あわてて付け加えますと、上記の記事などを根拠に「self-esteem論はすでに否定されているのではないか」とお尋ねしたいわけではありません。だって調べた限りでは、少なくとも日本ではそんなようすは見えないんですもの。上記の記事をどう捉えるかは聞いてみたい気もしますが、そもそも「実証的な根拠のある話なのだろうか」という疑問を解決できないでいるのです。
ただ、どうも「自尊感情(や自己肯定感)の向上がなんでも解決する」みたいな風潮になっているような気がしているのも事実です。


たとえば、こんな記事を読むとそう思ってしまいます。


東京都交通局:乗りごこち心理学 7
http://www.kotsu.metro.tokyo.jp/newsevent/magazine/gurutto/200403/p20.html


コメント欄で指摘されているような「謝ることができる人は、それで自分の価値が下がるとは思わないからか?」という疑問ではなく、あまりにも広い範囲に適用されている理論のような気がするのです(いや、そういう広い摘要ができる理論なのかもしれませんけどね)。
マスコミが誤謬をまき散らすことがあるのも事実です。肩書きが内容を保障しない場合があることも知っています(ざっと調べた限り、この執筆者はちゃんとした専門家のようですけど)。
これが拡大解釈なのだとすれば、拡大解釈が批判された途端に、正しい解釈まで一緒に批判にさらされるようなことが起き得る危険もあるかと思います。

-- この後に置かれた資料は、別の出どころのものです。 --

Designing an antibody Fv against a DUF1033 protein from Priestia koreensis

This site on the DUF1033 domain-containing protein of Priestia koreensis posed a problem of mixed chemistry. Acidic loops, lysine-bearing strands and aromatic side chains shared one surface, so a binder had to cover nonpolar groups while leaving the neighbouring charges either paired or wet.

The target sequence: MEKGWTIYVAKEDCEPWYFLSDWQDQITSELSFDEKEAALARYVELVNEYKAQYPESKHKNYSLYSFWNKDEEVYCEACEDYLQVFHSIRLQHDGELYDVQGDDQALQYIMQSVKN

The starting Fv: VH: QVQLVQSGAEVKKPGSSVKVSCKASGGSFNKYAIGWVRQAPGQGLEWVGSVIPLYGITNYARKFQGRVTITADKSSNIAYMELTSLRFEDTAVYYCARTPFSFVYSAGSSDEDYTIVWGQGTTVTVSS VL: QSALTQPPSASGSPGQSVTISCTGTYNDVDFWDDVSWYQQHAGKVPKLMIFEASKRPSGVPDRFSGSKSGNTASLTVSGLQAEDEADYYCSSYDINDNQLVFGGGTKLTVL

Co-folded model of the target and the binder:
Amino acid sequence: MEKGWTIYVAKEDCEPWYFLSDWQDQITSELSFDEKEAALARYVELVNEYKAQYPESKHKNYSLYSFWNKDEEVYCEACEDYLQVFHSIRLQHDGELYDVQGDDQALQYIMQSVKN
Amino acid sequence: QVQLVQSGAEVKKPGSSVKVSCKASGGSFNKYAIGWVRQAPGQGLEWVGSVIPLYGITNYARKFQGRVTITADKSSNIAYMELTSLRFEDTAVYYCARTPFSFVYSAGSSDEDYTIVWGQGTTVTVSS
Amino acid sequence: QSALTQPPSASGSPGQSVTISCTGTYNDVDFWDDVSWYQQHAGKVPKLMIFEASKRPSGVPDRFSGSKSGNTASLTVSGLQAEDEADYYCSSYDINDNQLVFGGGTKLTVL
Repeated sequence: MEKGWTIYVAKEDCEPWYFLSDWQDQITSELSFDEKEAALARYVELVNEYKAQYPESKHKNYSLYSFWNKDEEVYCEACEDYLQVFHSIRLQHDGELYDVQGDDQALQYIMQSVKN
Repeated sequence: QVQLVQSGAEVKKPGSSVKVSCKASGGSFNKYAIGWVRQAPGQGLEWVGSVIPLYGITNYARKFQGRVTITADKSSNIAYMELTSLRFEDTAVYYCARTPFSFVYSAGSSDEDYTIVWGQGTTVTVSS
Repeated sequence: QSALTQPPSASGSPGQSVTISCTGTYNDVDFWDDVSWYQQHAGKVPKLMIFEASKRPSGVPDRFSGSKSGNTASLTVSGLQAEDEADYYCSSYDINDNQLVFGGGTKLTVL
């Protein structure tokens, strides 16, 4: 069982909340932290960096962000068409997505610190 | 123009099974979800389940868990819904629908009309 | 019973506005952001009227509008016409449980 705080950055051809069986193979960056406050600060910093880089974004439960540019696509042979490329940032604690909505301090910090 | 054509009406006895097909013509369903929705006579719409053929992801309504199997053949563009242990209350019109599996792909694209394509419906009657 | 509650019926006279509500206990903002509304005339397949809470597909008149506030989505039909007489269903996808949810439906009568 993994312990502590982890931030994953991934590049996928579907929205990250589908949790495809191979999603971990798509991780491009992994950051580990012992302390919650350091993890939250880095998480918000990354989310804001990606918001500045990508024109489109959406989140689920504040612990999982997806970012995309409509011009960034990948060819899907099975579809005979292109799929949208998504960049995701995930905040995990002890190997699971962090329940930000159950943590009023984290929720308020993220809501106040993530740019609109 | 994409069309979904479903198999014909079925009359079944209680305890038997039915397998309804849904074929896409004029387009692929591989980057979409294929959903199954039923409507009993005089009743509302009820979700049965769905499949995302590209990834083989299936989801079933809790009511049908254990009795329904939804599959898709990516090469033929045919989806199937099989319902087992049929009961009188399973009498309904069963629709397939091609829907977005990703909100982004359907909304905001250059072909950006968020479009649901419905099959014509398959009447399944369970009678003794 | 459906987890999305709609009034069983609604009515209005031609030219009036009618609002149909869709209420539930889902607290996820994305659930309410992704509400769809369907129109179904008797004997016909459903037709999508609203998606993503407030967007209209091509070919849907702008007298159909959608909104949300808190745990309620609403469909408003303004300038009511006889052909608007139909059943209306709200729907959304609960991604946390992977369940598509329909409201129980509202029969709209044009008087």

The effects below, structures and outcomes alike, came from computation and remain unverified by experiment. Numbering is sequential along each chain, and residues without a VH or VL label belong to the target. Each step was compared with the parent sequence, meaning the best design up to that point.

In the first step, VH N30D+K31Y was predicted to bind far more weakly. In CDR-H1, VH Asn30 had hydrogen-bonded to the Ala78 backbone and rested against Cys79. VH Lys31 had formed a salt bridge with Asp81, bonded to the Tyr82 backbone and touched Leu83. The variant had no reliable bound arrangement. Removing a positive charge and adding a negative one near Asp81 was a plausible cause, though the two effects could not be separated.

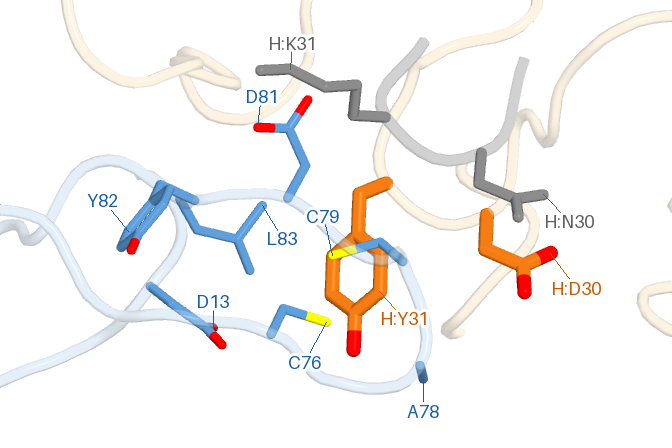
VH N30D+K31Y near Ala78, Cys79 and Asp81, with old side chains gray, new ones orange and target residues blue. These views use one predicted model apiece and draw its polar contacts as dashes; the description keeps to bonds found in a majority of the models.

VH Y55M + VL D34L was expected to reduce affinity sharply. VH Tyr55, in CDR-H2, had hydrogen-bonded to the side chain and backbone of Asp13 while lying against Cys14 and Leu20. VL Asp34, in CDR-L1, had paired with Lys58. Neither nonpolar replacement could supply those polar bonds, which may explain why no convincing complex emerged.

もちろん、もしもすでに否定されている説に基づいての指導があるなら困りものだという気持ちもないわけではありませんが、それはほんの少しです(むしろ最先端の知見にはそういう毀誉褒貶というか紆余曲折はつきものなので、あわてて飛びつかない方がいいかもという気持ちがあります。self-esteem論を否定するにしろ肯定するにしろ)。


なにしろ手がかりを失ったような状態なので、誰かなにかご存知でしたら教えてください。